▶ [Data to use]
>>>>
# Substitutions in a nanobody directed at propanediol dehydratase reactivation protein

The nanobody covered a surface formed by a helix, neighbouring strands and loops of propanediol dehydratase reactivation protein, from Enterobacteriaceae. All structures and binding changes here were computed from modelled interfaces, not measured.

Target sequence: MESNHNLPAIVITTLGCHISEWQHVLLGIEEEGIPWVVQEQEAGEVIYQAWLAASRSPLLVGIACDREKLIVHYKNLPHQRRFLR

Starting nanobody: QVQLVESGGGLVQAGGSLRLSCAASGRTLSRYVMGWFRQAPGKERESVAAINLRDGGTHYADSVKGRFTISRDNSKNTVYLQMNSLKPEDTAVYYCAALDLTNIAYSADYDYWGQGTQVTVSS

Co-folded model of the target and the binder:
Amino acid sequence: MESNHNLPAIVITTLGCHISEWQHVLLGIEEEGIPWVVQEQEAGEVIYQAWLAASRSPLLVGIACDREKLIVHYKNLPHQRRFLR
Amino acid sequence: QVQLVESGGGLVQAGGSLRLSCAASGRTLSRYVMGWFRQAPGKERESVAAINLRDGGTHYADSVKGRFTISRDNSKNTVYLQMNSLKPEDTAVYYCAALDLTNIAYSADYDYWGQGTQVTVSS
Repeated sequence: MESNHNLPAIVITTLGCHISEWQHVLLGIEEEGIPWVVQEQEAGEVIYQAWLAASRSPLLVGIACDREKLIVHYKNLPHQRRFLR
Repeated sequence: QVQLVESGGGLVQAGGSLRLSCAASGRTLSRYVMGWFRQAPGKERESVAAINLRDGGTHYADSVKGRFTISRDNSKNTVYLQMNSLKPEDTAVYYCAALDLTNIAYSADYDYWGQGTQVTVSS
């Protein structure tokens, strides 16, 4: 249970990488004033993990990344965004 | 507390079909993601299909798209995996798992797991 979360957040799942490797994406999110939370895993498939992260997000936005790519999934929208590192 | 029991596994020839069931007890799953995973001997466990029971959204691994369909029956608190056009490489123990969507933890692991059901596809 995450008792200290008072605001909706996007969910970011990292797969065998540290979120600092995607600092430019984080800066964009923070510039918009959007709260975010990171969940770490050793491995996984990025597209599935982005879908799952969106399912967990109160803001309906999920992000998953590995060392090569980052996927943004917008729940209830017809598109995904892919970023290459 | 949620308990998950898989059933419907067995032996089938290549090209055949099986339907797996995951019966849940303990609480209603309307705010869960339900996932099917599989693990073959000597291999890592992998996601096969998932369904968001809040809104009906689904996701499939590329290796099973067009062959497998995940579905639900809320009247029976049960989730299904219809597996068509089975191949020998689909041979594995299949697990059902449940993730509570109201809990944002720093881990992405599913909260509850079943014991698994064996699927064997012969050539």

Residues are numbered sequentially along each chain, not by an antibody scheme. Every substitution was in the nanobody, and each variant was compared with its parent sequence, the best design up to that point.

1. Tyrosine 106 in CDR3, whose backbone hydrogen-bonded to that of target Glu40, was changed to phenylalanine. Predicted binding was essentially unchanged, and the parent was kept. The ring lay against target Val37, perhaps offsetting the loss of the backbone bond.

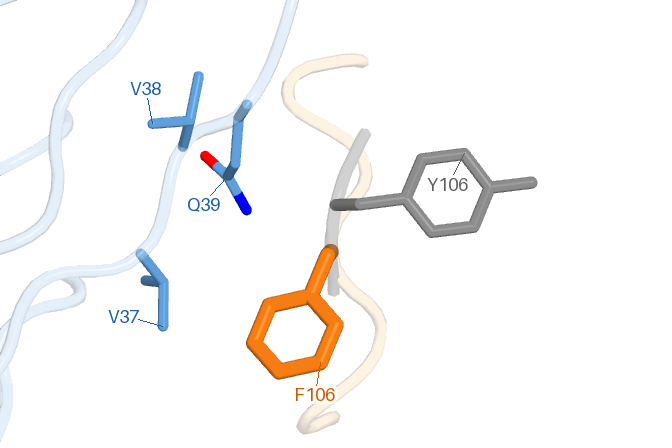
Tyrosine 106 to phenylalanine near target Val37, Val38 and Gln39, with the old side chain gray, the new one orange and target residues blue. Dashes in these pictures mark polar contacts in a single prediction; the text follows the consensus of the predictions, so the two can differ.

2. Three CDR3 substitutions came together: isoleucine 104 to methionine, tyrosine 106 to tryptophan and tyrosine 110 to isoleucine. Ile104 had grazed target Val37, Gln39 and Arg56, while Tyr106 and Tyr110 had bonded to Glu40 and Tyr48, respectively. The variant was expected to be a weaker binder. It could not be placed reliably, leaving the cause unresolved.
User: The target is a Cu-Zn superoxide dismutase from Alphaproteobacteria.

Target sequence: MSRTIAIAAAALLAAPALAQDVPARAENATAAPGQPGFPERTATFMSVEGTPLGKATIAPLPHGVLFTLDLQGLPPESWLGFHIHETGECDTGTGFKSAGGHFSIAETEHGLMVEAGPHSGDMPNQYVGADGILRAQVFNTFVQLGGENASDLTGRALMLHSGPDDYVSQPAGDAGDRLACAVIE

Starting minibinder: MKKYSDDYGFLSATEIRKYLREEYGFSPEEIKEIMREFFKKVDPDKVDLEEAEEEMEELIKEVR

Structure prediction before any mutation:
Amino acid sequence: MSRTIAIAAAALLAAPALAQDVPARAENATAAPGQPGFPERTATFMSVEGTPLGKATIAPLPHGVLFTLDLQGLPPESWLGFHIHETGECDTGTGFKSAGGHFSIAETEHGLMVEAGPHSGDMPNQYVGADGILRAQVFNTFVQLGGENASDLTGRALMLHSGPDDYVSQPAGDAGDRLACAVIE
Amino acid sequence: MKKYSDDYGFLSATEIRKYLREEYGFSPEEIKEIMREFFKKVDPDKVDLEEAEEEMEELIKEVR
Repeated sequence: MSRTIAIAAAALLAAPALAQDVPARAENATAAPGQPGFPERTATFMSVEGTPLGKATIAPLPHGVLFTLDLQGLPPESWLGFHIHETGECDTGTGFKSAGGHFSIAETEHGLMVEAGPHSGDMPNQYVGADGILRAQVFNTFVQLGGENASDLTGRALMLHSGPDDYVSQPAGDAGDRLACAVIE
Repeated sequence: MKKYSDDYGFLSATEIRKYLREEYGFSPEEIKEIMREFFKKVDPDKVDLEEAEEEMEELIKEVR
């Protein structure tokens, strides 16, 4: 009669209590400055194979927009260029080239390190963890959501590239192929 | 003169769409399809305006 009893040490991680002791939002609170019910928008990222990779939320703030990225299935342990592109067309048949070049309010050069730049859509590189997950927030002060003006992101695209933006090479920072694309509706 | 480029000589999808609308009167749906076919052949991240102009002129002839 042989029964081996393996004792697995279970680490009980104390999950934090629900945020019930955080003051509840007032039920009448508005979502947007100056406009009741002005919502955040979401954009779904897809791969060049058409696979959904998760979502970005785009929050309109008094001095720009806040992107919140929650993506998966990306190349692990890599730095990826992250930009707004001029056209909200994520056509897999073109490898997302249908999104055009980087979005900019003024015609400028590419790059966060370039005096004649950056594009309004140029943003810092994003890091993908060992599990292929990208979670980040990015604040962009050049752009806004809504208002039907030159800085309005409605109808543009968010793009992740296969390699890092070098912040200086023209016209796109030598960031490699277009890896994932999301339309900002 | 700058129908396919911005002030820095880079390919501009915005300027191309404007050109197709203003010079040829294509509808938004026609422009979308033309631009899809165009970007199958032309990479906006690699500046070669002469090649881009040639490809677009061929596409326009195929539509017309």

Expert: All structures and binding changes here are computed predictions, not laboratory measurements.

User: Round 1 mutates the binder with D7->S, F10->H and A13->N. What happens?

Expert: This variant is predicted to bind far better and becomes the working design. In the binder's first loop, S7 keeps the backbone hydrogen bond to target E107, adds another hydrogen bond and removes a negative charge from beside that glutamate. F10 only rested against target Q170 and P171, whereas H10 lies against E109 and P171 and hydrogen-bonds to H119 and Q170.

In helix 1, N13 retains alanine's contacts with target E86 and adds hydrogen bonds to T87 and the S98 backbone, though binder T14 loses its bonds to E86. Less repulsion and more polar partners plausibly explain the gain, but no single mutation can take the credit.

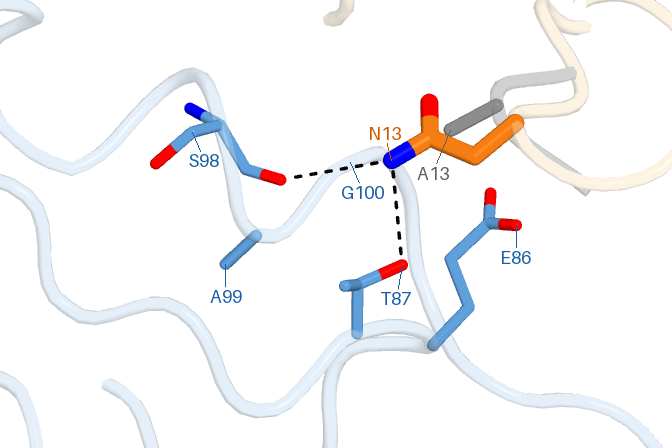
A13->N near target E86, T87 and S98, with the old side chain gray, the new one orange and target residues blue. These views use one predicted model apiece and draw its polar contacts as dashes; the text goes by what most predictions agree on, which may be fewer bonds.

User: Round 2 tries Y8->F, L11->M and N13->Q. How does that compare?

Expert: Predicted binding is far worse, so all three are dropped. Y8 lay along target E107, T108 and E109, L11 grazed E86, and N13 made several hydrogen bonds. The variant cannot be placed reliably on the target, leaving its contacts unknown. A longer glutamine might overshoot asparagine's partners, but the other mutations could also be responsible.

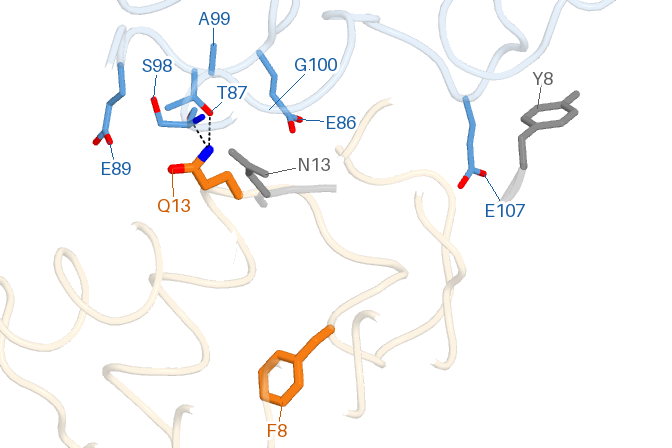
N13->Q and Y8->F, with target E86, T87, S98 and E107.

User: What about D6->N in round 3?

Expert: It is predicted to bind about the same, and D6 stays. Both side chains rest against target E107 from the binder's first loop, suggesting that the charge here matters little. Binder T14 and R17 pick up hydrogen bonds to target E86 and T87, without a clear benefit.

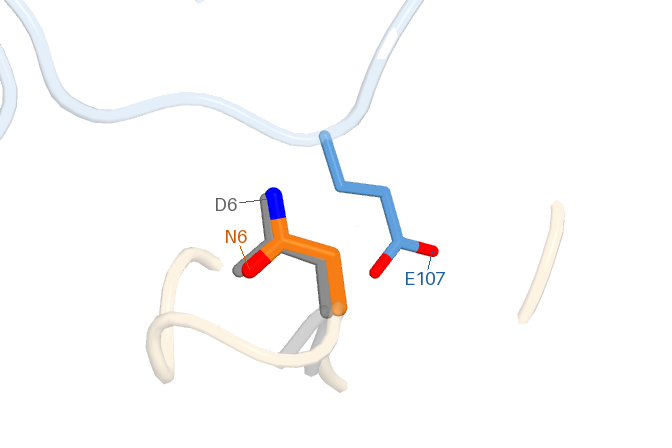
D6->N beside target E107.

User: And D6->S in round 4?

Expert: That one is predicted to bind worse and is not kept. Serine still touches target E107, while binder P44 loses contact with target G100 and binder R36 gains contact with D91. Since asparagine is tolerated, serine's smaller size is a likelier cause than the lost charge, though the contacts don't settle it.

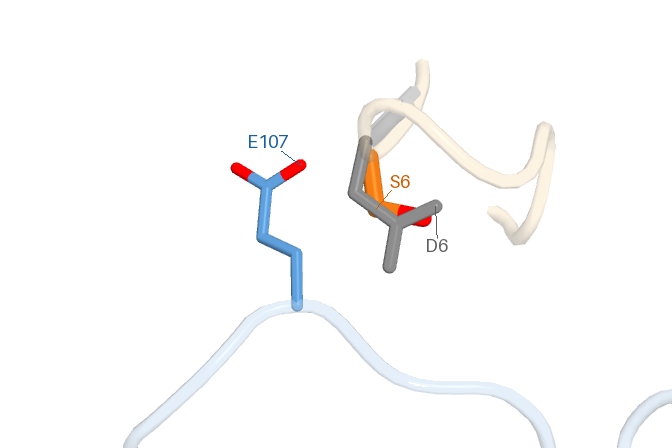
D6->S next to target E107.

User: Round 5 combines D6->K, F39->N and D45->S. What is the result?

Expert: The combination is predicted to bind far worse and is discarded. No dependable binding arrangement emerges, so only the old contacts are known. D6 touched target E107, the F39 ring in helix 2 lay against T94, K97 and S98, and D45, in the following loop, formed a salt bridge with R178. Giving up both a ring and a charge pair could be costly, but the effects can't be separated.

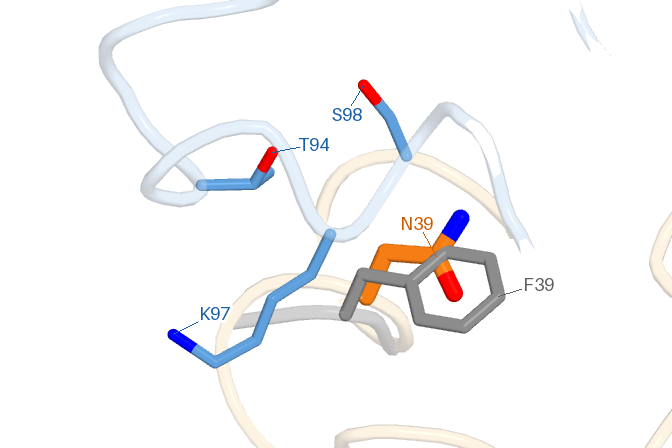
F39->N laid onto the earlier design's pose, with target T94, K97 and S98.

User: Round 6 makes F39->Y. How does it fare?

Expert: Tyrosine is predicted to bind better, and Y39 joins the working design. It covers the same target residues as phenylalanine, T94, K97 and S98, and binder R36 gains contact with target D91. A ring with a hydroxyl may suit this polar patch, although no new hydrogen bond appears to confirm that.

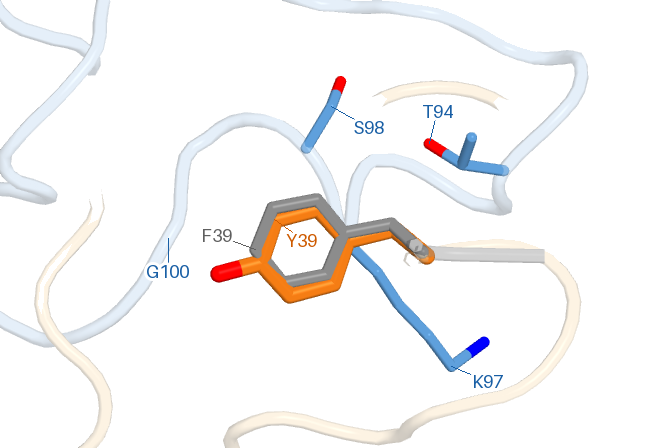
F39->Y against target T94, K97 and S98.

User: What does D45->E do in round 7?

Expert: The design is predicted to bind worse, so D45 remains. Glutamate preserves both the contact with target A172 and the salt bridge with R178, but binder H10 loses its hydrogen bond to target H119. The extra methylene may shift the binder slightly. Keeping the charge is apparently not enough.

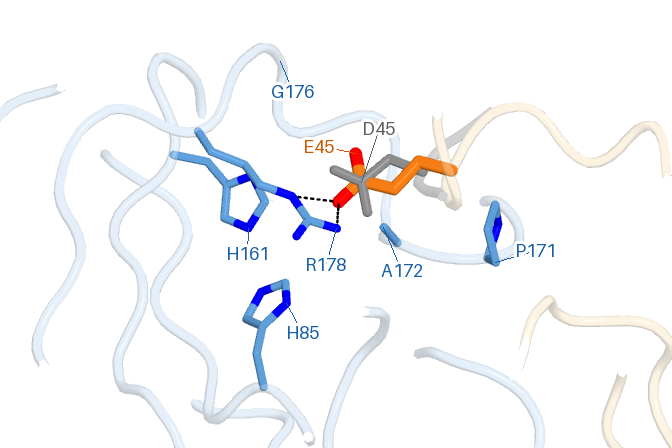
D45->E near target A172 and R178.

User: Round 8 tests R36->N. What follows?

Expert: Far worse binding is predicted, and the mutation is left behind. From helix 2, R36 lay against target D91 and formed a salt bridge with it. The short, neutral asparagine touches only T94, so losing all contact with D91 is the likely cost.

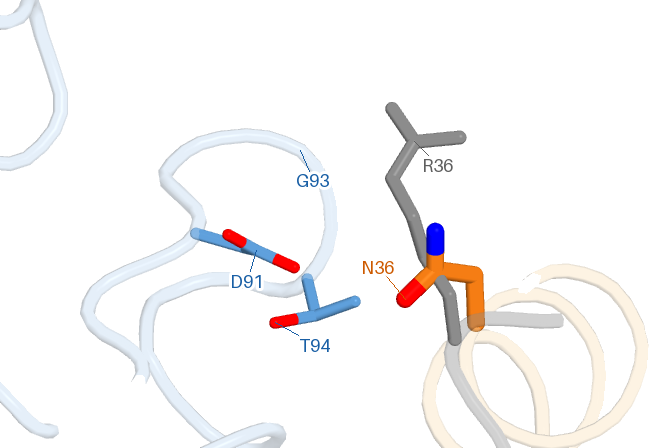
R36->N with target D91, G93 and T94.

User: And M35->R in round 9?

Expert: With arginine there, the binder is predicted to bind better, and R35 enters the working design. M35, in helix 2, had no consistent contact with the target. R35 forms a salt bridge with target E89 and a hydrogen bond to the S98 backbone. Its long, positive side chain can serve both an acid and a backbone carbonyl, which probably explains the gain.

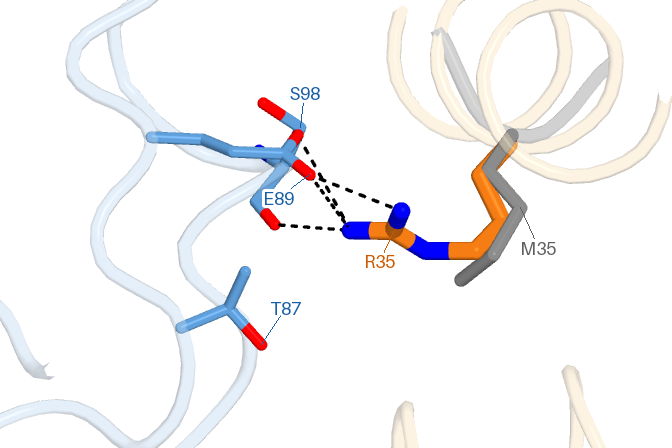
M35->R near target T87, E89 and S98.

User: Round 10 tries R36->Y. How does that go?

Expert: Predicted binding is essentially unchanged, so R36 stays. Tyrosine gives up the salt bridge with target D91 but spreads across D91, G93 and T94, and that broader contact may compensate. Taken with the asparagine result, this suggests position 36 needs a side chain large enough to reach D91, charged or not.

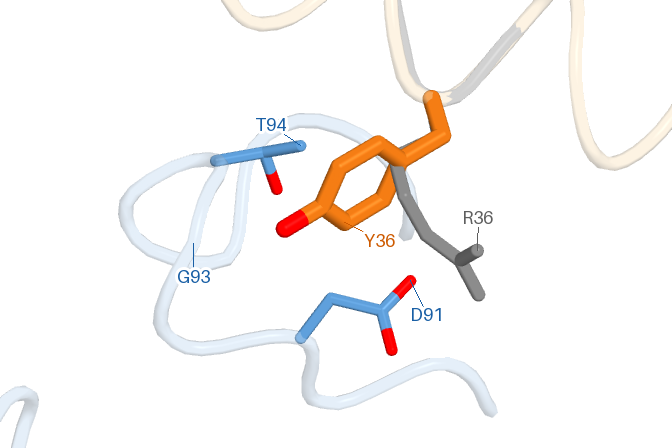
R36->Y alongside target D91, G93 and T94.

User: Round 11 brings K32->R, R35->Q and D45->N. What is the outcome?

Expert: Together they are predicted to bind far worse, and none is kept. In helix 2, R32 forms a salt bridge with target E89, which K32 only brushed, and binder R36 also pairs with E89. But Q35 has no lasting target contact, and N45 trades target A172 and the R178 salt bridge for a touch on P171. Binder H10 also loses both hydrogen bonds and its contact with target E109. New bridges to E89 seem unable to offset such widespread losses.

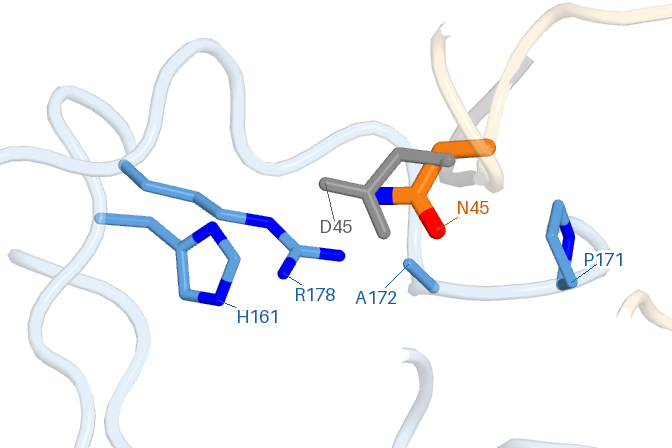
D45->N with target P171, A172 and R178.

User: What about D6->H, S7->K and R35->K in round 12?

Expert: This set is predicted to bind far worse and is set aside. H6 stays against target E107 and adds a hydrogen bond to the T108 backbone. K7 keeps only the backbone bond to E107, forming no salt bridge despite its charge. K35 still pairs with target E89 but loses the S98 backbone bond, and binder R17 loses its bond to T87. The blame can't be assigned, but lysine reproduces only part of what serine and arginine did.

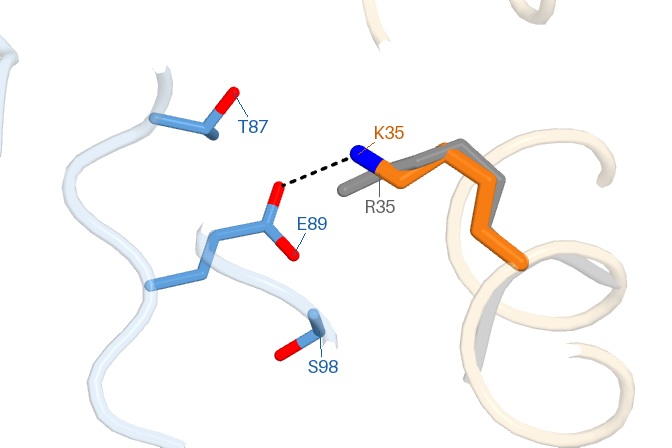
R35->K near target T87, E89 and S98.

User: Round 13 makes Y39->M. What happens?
<<<<
▶ [Exercise] Scan the material for "does" and copy the lines that hold it.

▶ [Solution to the problem]
User: Round 2 tries Y8->F, L11->M and N13->Q. How does that compare?
User: Round 6 makes F39->Y. How does it fare?
User: What does D45->E do in round 7?
User: Round 10 tries R36->Y. How does that go?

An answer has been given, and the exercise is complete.